爱德华叹口气说:“我要跟你说明几件事。你是杰森的朋友,那样很好。杰森需要朋友。可是你必须明白,像你母亲一样明白,你人在这里,就要负担起一定的责任。如果你想和杰森在一起,我希望你能够照顾他。我希望你发挥你的判断力。也许在你眼里,杰森看起来只是一个普普通通的人,但他不是普通人,他非常有天分,他有远大的前程。我绝对不容许任何事情阻碍他的前程。”
“没错。”卡罗尔?罗顿插嘴了。现在我确定杰森他妈真的喝醉了。车道旁边有碎石铺成的路边护栏,隔开了树篱。她的头歪一边,差一点就被护栏绊倒。“没错,他真他妈的是个天才。他会成为麻省理工学院有史以来最年轻的天才。泰勒,不要伤到他,他很脆弱的。”
爱德华还是死盯着我。他口气平淡地说:“卡罗尔,进去吧。泰勒,你懂我的意思吗?”
“我懂了。”我回答。
我完全不懂爱德华这个人,但我知道他说的话有一些是真的。没错,小杰是很特殊的。没错,照顾他正是我的使命。
时间脱节
我第一次听到时间回旋的真相,是在一场雪橇派对上。那是十月事件发生后的第五年,一个酷寒的冬夜。老样子,又是杰森爆出这个消息。
那天晚上,我们先在罗顿家吃晚餐。杰森念的大学放圣诞节,他回家度假。所以,晚餐还是有那么一点庆祝节日的味道,尽管那只是一场“家人的聚会”。因为杰森很坚持,所以也邀请了我。我猜爱德华是反对的。
黛安来开门的时候,悄悄跟我说:“你妈也应该来的,我叫爱德华邀请她,可是……”她耸耸肩。
我跟她说:“没关系,杰森已经到我家去过,跟我妈打过招呼了。反正,她身体也不太舒服。”她头痛躺在床上,有点反常。而且,我实在不太够资格批评爱德华的举止作为。就在上个月,爱德华表示,如果我通过了美国医学院入学测验,他就要帮我出医学院的学费。他说:“因为你爸爸会希望我这样做。”那是很慷慨的姿态,可是却给人一种虚情假意的感觉。不过,话说回来,这样的姿态却也是我没有能力拒绝的。

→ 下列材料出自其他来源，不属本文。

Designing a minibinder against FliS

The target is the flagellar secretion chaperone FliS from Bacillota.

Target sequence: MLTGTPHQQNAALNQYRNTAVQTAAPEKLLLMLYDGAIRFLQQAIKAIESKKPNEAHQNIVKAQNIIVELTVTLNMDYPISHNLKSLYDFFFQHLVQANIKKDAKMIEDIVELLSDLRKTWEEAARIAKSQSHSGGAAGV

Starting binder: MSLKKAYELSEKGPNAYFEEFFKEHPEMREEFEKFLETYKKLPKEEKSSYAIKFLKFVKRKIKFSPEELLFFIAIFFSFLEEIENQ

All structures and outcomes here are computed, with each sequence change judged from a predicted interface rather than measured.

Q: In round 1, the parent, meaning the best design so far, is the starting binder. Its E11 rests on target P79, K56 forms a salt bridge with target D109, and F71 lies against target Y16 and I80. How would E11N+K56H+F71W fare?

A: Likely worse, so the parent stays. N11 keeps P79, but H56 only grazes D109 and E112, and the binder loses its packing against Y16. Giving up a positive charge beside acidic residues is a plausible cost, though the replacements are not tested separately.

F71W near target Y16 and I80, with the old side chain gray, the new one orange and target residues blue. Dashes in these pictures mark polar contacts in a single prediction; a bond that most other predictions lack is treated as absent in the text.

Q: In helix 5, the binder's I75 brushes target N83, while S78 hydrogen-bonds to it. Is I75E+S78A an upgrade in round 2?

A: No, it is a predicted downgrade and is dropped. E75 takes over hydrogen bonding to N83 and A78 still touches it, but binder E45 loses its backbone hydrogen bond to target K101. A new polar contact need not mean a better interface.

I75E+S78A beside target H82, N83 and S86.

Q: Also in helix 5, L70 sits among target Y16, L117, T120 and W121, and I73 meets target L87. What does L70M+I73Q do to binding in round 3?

当年还在萨克拉门托的时候,我爸爸马库斯?杜普雷曾经是爱德华最好的朋友(有人说是唯一的朋友)。当年,他们一起推广浮空器监测设备,卖给气象局和边境巡逻队。我对父亲的记忆是很模糊的,而且,再加上我妈说的那些故事,印象就更扑朔迷离了。不过,我记得很清楚的,是他去世那天晚上,警察来敲门。他出身于缅因州一个法裔加拿大人的家庭,家境贫困,他是独子。他拿到工程学位,家人都引以为荣。他很有天分,可是对钱很没概念。一连串的股市投机炒作,把所有的积蓄都赔光了。留给我妈的,是一大笔她承担不了的抵押负债。

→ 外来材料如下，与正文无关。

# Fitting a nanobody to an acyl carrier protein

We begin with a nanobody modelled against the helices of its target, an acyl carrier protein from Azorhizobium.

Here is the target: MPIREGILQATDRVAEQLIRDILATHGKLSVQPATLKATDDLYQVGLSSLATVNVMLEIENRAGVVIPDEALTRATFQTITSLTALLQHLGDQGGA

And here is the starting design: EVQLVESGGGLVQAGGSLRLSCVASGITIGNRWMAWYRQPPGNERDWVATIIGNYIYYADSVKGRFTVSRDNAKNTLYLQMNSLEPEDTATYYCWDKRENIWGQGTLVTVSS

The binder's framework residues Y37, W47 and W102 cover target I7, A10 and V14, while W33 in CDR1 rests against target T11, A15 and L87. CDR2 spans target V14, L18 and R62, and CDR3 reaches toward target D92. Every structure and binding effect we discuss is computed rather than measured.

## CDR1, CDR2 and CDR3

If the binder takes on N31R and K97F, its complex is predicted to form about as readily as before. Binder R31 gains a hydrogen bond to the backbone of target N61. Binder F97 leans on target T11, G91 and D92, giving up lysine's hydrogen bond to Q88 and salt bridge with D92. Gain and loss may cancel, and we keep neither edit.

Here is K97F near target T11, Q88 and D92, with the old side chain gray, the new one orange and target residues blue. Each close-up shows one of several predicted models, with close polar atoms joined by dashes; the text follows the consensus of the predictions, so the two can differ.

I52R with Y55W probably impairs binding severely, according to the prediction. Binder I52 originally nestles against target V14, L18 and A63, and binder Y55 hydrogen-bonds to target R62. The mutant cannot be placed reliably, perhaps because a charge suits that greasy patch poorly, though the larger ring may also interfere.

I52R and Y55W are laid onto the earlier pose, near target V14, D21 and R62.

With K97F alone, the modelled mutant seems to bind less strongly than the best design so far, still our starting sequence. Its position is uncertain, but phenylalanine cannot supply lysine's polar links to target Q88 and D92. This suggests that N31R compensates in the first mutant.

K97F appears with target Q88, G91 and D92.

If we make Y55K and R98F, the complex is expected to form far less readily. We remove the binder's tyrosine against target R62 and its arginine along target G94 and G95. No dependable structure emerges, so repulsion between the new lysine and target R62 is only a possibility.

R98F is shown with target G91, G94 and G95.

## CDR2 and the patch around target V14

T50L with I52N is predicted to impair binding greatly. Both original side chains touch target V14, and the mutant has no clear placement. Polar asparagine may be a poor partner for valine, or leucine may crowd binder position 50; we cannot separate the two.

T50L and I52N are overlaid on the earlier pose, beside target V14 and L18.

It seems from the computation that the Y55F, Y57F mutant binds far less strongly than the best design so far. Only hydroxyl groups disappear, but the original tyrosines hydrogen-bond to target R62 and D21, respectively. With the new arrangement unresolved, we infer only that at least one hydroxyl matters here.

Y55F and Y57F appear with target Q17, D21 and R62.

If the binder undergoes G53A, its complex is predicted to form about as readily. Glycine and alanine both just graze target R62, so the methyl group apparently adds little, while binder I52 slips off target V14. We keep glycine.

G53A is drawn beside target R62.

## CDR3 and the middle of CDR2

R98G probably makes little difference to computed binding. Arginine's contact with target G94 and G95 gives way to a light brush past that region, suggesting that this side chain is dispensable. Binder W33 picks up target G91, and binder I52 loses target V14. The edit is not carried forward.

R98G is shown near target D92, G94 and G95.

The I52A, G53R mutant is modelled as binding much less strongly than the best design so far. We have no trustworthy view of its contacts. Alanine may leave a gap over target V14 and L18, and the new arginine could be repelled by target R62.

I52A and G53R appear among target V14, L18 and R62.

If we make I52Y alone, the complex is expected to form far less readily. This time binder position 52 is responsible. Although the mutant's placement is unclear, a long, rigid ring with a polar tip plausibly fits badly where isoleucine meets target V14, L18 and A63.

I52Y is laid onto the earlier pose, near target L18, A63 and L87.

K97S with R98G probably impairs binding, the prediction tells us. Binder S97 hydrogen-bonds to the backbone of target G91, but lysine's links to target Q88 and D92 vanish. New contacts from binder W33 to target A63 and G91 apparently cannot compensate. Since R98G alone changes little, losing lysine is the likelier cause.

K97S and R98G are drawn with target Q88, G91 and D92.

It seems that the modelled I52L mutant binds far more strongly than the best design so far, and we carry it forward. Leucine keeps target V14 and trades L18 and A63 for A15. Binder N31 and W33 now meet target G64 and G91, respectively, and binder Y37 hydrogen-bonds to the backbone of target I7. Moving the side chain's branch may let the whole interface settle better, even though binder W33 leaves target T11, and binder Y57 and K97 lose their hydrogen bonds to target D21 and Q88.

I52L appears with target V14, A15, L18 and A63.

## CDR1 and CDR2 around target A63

卡罗尔和爱德华搬到东部的时候,请我妈当管家。也许爱德华想保留一个活生生的纪念品,纪念他的朋友。所以,即使爱德华总是不断提醒我妈,他帮了她一个忙,我们要在乎吗?从那时起,他对待我妈就像对待家里的附庸,我们要在乎吗?他维持着一种阶级体系,在这个体系里,杜普雷家是属于次等阶级,我们要在乎吗?也许在乎,也许不在乎。我妈说过,慷慨大方的人已经是一种稀有动物,不论真的假的。杰森和我在智能上有差距,似乎让他很开心。他认定我生来就是为了给杰森当陪衬。我像一把标准量尺,传统一般人的标准,可以对比出杰森的与众不同。这或许只是我的想象吧,或许只是我太敏感了。
还好,小杰和我都知道这是狗屁。
我坐下来的时候,黛安和卡罗尔都已经就座了。卡罗尔今天晚上很清醒,很不寻常。至少,她没有醉到让别人看得出来。她已经好几年没有帮人看病了,而且,这阵子她一直待在家里,以免冒险酒后开车被警察捉到。她对我笑笑,有点敷衍。她说:“泰勒,欢迎你来。”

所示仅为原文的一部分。